Look through the records below for the line with "# Reading a". Return that line and each one after it up to and including the line with "This is the", exactly.

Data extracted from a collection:

..............................

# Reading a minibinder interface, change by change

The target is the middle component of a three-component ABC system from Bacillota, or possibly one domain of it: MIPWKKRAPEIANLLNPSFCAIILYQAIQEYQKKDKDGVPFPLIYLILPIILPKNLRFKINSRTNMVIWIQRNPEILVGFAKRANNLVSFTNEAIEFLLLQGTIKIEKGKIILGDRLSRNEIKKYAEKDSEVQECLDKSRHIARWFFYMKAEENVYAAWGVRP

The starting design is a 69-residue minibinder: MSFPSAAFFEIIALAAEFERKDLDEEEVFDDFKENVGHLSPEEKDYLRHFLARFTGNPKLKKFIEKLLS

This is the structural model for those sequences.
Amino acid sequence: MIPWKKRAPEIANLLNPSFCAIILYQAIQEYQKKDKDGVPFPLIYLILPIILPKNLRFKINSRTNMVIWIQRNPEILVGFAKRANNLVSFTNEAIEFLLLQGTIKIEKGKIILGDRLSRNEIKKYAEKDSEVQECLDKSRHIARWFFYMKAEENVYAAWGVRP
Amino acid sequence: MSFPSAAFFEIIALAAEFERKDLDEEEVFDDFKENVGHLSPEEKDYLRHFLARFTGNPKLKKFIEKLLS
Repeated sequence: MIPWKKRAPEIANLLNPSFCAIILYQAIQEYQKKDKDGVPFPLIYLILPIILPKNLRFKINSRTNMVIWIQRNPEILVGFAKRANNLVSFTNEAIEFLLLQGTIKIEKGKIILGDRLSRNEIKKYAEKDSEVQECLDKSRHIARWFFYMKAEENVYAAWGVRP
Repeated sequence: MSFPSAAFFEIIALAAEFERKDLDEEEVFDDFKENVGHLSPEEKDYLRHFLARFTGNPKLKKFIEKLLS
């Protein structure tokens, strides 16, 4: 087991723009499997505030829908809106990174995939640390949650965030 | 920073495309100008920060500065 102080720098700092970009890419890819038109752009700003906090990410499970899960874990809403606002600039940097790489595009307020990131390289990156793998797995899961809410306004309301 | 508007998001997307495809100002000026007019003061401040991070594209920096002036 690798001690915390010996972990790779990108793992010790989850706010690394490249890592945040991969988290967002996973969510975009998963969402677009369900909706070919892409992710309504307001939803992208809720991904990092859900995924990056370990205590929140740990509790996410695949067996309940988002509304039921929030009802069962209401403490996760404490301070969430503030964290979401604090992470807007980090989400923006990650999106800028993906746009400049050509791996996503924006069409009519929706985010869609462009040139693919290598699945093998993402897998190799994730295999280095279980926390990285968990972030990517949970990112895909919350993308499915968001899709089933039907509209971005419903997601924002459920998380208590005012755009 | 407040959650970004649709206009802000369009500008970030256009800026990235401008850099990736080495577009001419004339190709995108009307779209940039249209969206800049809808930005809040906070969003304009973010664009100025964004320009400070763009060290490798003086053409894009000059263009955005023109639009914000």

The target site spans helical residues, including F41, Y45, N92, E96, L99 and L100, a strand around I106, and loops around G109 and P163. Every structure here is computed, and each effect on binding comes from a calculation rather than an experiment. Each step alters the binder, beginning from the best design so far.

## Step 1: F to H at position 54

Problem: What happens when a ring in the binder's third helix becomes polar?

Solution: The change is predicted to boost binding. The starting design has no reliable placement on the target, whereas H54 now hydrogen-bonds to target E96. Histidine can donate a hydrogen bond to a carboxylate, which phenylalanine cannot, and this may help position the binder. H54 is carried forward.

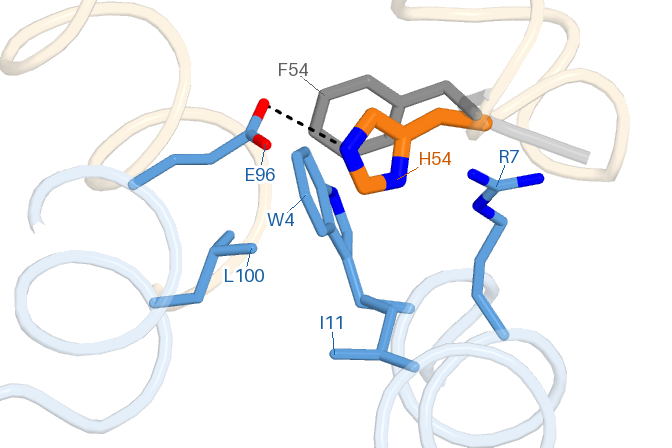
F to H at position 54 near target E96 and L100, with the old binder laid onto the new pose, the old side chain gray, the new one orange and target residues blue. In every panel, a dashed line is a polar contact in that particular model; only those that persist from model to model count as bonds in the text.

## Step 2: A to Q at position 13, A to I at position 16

..............................

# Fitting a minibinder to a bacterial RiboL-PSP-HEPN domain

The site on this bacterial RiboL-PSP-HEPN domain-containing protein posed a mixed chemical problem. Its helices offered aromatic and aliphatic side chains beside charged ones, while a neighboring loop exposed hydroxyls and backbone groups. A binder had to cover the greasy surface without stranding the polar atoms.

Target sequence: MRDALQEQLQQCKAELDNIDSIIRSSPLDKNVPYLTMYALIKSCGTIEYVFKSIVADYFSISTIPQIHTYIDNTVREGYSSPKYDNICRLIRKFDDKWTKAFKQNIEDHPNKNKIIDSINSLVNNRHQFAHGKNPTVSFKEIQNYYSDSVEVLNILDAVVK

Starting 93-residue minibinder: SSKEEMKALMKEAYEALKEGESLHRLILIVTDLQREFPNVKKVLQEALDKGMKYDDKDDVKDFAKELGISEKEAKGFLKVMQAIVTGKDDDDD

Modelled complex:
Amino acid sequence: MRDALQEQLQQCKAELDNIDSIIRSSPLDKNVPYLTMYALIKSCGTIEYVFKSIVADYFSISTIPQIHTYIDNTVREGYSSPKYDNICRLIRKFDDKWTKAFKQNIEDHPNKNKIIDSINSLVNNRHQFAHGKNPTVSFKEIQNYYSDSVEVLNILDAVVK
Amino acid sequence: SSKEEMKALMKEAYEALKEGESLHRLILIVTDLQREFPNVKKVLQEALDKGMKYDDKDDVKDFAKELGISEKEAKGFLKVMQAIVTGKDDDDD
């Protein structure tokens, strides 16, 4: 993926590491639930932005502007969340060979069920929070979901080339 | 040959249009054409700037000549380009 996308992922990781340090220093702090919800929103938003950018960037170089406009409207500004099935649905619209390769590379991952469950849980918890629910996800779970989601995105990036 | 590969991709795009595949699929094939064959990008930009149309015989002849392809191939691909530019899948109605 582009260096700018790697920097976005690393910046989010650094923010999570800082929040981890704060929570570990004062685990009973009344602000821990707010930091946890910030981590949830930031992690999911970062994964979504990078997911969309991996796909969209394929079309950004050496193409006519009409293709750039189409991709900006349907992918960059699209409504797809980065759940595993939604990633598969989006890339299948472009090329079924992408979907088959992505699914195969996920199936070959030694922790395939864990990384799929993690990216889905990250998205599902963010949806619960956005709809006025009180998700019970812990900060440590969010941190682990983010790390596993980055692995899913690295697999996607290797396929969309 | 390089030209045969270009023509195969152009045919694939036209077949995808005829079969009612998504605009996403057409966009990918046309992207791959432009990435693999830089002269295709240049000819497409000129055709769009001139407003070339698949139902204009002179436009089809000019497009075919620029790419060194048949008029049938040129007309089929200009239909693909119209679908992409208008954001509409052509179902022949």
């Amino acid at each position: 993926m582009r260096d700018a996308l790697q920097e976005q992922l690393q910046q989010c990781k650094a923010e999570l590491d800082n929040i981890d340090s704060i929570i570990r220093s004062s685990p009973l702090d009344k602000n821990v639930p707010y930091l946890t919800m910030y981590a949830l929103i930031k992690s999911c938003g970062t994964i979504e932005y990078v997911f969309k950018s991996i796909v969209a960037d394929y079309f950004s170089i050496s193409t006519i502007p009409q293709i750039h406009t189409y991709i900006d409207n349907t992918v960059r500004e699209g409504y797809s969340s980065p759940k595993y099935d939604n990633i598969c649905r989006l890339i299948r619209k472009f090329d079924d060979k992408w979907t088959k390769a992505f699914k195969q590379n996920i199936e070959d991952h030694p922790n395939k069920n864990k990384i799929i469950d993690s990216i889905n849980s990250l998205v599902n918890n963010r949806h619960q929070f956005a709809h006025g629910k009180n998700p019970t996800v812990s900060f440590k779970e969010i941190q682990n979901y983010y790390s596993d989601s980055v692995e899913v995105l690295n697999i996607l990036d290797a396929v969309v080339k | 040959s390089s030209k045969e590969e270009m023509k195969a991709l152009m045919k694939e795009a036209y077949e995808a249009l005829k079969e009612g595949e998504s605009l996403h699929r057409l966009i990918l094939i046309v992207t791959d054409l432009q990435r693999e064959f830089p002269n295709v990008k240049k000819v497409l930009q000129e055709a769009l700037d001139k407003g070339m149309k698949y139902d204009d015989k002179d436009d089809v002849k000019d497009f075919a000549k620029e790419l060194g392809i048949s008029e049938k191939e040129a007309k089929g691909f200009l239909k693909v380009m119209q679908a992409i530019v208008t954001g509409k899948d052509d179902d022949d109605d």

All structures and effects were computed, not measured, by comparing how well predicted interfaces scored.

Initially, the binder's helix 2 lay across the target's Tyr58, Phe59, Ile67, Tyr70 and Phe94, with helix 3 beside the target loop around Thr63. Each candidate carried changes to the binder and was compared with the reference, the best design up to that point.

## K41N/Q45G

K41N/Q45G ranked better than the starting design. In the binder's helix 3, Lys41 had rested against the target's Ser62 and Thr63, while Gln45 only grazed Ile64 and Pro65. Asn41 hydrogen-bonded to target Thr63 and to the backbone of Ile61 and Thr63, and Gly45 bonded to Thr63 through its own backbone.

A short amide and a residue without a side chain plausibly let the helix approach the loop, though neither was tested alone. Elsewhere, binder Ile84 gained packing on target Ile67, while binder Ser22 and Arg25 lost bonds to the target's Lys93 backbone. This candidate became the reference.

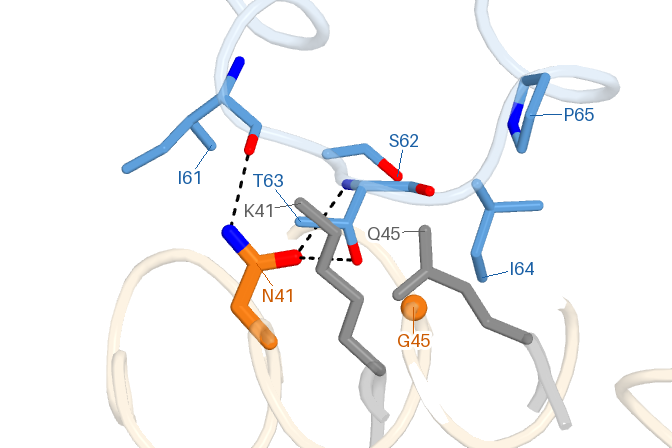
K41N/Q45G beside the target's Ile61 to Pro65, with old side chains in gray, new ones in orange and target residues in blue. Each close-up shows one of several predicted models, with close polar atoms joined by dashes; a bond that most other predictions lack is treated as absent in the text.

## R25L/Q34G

..............................

#### Completed task
# Reading a minibinder interface, change by change

The target is the middle component of a three-component ABC system from Bacillota, or possibly one domain of it: MIPWKKRAPEIANLLNPSFCAIILYQAIQEYQKKDKDGVPFPLIYLILPIILPKNLRFKINSRTNMVIWIQRNPEILVGFAKRANNLVSFTNEAIEFLLLQGTIKIEKGKIILGDRLSRNEIKKYAEKDSEVQECLDKSRHIARWFFYMKAEENVYAAWGVRP

The starting design is a 69-residue minibinder: MSFPSAAFFEIIALAAEFERKDLDEEEVFDDFKENVGHLSPEEKDYLRHFLARFTGNPKLKKFIEKLLS

This is the structural model for those sequences.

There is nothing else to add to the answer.